Edit the file setup.py in your project directory. Look for the section that starts with entry_points = """ in the setup(...) call and add the following lines to add your identity provider to the list of providers that TurboGears has available (replace “yourpkg” withe the package name of your application):

'turbogears.identity.provider': [
         'soldapprovider = ofreports.soldapprovider:SoLdapIdentityProvider'
]

Then run "python setup.py egg_info" in our project directory to update the *.egg-info directory.

Edit your dev.cfg and add some configuration options for your environment:

identity.provider = 'soldapprovider'
identity.soldapprovider.host = 'localhost'
identity.soldapprovider.port = 389
identity.soldapprovider.basedn = 'ou=people,dc=yourdomain,dc=com'
identity.soldapprovider.filter_id = 'uid'

Make sure that the user login that you want to use exists in LDAP, and try to login.

HTTP Basic Authentication

HTTP Basic Authentication is already supported out of the box. Look into the identity.visitor module in the IdentityVisitPlugin.identity_from_http_auth method for the implementation. This should be easy to enhance with support for Digest authentication.
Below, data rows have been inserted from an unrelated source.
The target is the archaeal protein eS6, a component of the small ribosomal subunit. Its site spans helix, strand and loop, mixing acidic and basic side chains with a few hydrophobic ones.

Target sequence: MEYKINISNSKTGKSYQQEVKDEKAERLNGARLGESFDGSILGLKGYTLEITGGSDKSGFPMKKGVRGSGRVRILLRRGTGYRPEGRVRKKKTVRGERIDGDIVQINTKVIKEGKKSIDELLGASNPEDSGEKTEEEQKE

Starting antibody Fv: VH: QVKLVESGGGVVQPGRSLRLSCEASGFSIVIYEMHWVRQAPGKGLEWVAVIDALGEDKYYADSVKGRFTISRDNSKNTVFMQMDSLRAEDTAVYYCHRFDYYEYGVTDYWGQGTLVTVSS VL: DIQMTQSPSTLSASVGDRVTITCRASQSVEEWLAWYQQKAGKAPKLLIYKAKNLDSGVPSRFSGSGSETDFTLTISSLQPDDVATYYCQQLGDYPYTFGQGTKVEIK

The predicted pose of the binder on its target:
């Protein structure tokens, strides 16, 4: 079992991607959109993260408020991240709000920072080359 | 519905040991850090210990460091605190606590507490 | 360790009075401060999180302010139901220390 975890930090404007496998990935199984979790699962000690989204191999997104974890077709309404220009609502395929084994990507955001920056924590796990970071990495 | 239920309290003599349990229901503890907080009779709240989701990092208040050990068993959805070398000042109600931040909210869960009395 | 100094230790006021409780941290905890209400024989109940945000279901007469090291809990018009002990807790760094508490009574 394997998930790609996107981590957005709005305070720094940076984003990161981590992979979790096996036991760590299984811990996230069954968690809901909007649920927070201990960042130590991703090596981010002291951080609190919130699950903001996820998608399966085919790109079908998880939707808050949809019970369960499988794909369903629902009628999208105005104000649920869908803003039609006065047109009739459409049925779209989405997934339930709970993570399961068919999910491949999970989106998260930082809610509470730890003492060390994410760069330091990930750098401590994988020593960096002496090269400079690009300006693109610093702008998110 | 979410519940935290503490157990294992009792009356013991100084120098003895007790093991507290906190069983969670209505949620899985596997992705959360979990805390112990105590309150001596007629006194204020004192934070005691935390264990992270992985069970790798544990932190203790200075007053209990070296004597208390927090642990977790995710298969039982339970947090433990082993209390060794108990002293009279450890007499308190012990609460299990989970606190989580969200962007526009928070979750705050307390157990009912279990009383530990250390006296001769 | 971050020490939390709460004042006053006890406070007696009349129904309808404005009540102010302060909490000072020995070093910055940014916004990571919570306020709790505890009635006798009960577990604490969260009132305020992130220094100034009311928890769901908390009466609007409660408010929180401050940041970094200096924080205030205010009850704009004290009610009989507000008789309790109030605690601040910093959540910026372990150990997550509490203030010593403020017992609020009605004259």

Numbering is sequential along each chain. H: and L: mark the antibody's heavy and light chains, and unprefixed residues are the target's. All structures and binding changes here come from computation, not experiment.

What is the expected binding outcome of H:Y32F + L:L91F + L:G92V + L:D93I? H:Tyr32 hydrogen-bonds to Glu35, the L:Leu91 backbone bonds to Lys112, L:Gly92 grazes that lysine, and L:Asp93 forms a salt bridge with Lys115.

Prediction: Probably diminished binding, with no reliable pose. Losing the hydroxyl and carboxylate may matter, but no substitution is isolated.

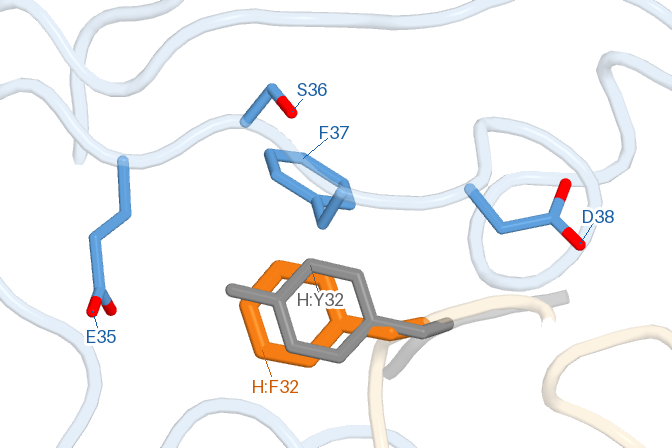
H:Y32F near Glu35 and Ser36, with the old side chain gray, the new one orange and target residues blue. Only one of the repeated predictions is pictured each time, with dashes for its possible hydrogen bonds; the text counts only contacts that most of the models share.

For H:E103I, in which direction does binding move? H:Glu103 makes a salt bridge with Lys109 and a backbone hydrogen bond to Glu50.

To activate HTTP Basic Authentication, set identity.http_basic_auth in app.cfg to True. You must also add http_auth to identity.source, but it is already included in the default setting. If you don’t want to allow form-based login, you must remove form from identity.source and set identity.failure_url to the URL of a controller which just returns an “Authorization required” error message.

Finally, you can change identity.http_auth_realm, which is a hint that is shown to users while logging in to your application.